Supplied information START

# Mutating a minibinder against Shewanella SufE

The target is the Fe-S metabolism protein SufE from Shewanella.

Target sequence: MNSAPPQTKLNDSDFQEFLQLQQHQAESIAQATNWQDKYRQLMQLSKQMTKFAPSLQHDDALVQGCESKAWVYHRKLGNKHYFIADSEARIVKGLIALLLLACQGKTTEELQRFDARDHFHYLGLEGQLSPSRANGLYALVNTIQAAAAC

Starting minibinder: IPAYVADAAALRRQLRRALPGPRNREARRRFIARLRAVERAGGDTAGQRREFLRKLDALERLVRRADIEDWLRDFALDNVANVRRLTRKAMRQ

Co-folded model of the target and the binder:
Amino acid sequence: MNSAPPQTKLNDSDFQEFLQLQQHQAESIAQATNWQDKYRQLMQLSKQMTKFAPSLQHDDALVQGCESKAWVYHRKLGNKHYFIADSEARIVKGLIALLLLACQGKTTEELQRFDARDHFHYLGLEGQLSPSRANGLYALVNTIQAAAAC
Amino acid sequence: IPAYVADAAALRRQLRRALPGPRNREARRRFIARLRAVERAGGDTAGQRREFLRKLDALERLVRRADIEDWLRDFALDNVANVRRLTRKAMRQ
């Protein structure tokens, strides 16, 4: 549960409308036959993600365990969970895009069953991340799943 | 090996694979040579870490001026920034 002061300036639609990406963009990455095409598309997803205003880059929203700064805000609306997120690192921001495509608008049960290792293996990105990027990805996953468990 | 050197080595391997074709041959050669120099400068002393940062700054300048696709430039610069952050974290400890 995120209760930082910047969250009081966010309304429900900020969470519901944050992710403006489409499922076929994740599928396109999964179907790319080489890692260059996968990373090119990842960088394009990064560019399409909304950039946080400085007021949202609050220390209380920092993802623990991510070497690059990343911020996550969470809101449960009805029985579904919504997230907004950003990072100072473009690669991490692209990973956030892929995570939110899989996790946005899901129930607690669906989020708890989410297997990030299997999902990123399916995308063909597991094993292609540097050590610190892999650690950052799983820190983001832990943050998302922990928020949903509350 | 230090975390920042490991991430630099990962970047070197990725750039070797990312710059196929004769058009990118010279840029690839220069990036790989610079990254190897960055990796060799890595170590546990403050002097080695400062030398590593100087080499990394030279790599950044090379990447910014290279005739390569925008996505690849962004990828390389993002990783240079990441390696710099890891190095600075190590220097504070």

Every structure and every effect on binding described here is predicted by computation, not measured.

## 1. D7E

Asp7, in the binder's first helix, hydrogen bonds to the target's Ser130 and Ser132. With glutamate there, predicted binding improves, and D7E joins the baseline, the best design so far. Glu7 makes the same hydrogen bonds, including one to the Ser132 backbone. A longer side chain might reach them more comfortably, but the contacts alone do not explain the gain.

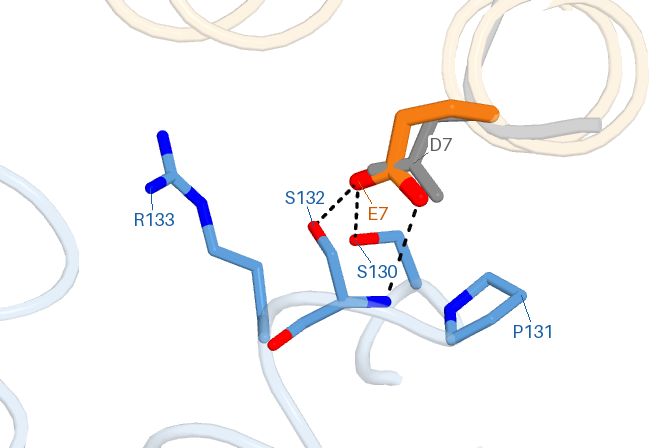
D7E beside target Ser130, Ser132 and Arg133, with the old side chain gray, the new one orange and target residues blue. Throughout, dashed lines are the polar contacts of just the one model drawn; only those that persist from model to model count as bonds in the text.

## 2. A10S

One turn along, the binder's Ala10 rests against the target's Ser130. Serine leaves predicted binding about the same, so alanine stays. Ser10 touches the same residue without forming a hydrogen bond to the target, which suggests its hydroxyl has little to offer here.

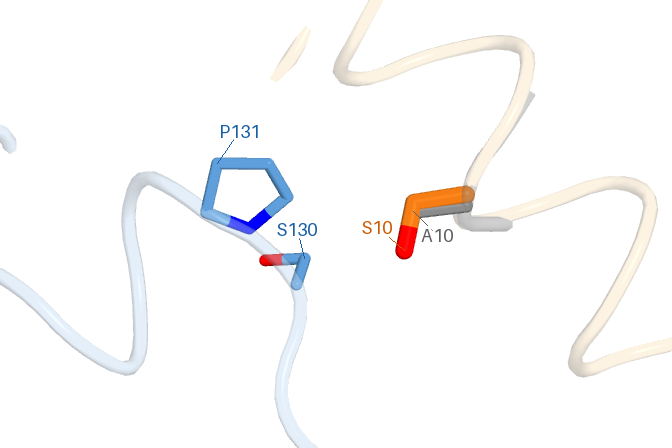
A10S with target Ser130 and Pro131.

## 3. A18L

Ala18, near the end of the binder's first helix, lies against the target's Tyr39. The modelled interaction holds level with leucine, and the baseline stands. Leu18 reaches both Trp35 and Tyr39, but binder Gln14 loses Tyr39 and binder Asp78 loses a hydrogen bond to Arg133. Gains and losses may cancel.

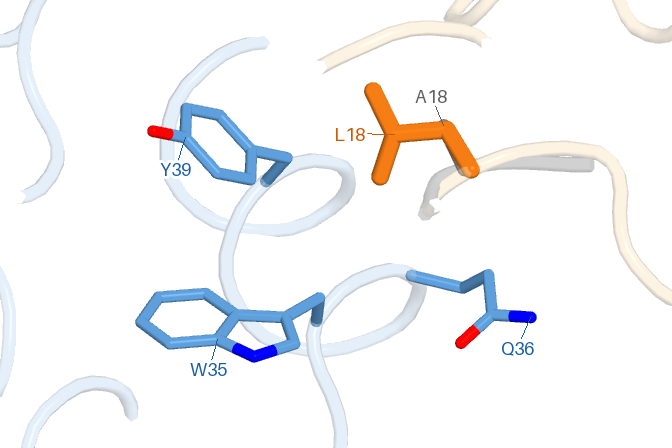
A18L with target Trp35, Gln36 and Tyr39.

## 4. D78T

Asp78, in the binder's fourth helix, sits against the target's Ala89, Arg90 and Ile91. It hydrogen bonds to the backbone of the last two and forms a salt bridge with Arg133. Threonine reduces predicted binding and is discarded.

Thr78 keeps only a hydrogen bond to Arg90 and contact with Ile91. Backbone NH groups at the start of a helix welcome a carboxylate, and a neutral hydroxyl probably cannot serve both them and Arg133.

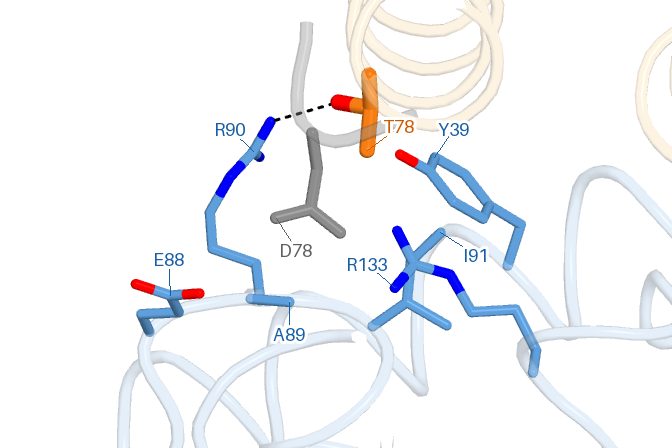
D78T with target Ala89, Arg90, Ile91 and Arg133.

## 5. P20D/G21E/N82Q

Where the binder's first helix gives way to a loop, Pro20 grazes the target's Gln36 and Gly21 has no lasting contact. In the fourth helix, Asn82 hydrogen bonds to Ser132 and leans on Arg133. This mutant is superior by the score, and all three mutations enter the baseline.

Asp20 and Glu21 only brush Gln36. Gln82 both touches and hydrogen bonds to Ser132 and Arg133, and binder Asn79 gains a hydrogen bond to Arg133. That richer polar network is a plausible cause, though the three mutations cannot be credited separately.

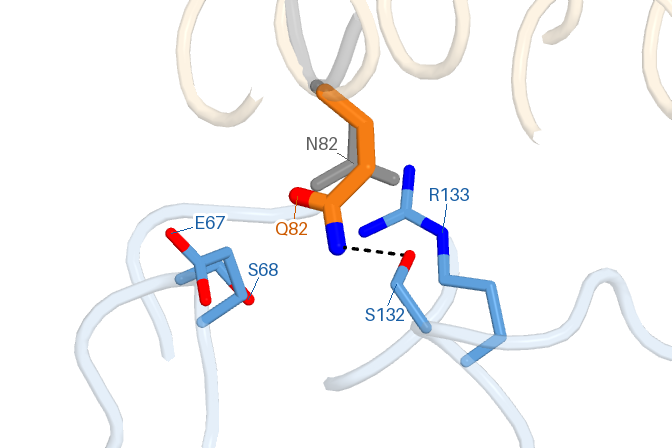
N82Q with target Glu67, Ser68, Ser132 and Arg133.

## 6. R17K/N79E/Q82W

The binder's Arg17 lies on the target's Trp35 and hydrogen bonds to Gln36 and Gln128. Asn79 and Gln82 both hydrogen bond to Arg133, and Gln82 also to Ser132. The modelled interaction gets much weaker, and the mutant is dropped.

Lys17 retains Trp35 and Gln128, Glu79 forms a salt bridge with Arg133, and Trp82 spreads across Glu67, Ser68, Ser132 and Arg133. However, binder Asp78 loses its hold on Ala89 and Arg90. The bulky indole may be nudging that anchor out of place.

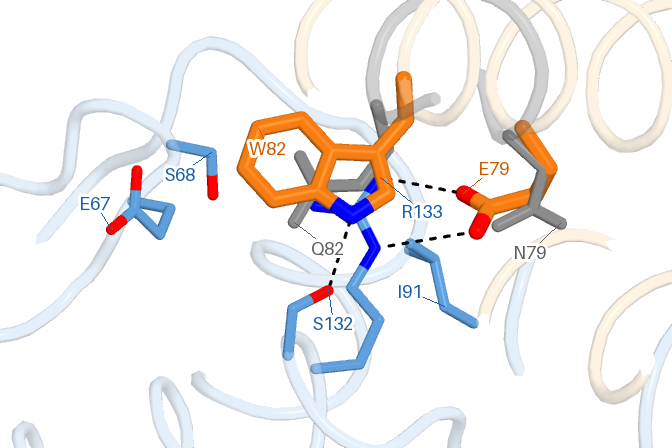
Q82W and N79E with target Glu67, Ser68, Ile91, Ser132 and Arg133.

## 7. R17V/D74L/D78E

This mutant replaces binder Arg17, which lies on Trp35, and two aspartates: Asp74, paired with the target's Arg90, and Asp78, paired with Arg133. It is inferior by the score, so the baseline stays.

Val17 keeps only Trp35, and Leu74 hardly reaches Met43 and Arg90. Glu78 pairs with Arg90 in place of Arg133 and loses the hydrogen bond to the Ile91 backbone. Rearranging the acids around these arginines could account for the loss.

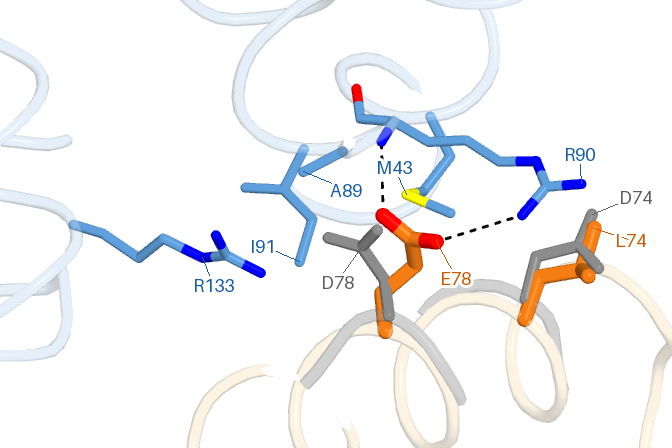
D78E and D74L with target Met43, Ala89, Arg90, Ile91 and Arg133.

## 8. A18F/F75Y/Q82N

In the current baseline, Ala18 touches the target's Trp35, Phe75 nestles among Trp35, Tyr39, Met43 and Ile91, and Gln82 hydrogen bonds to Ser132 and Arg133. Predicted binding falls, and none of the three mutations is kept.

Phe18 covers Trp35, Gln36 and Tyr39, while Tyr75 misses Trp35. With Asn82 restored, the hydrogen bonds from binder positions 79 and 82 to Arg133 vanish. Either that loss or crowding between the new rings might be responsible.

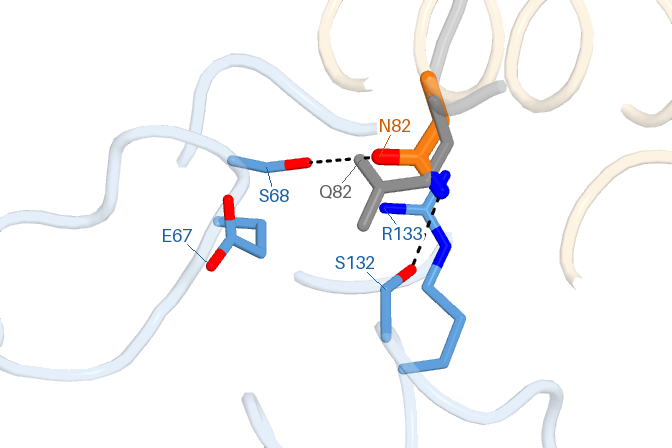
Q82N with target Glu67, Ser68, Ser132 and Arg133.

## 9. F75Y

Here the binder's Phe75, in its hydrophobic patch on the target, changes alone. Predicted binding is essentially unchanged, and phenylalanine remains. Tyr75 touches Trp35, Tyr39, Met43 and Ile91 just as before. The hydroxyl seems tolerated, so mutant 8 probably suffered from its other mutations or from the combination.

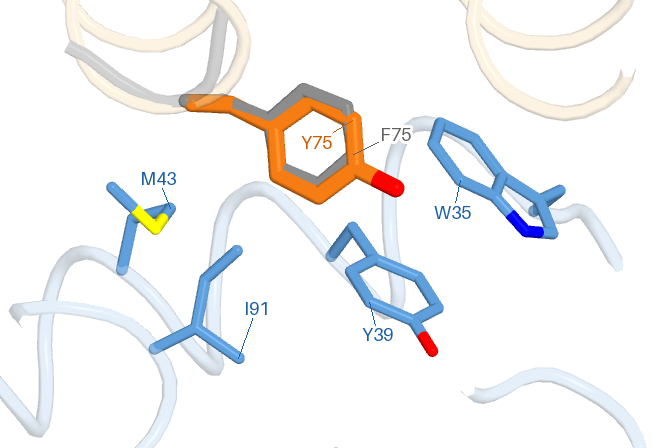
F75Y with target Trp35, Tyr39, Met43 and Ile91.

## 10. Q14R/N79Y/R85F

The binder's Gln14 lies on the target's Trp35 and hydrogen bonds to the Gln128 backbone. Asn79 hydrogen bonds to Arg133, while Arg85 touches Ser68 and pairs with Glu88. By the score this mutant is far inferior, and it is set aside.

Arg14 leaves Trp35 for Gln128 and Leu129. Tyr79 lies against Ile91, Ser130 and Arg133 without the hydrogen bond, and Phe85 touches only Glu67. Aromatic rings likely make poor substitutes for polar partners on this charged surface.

Supplied information END

■ **Directions for this task**:
From the line holding "F75Y with target" to the final line of the data, output each line exactly and nothing more.

■ **Result below**:
F75Y with target Trp35, Tyr39, Met43 and Ile91.

## 10. Q14R/N79Y/R85F

The binder's Gln14 lies on the target's Trp35 and hydrogen bonds to the Gln128 backbone. Asn79 hydrogen bonds to Arg133, while Arg85 touches Ser68 and pairs with Glu88. By the score this mutant is far inferior, and it is set aside.

Arg14 leaves Trp35 for Gln128 and Leu129. Tyr79 lies against Ile91, Ser130 and Arg133 without the hydrogen bond, and Phe85 touches only Glu67. Aromatic rings likely make poor substitutes for polar partners on this charged surface.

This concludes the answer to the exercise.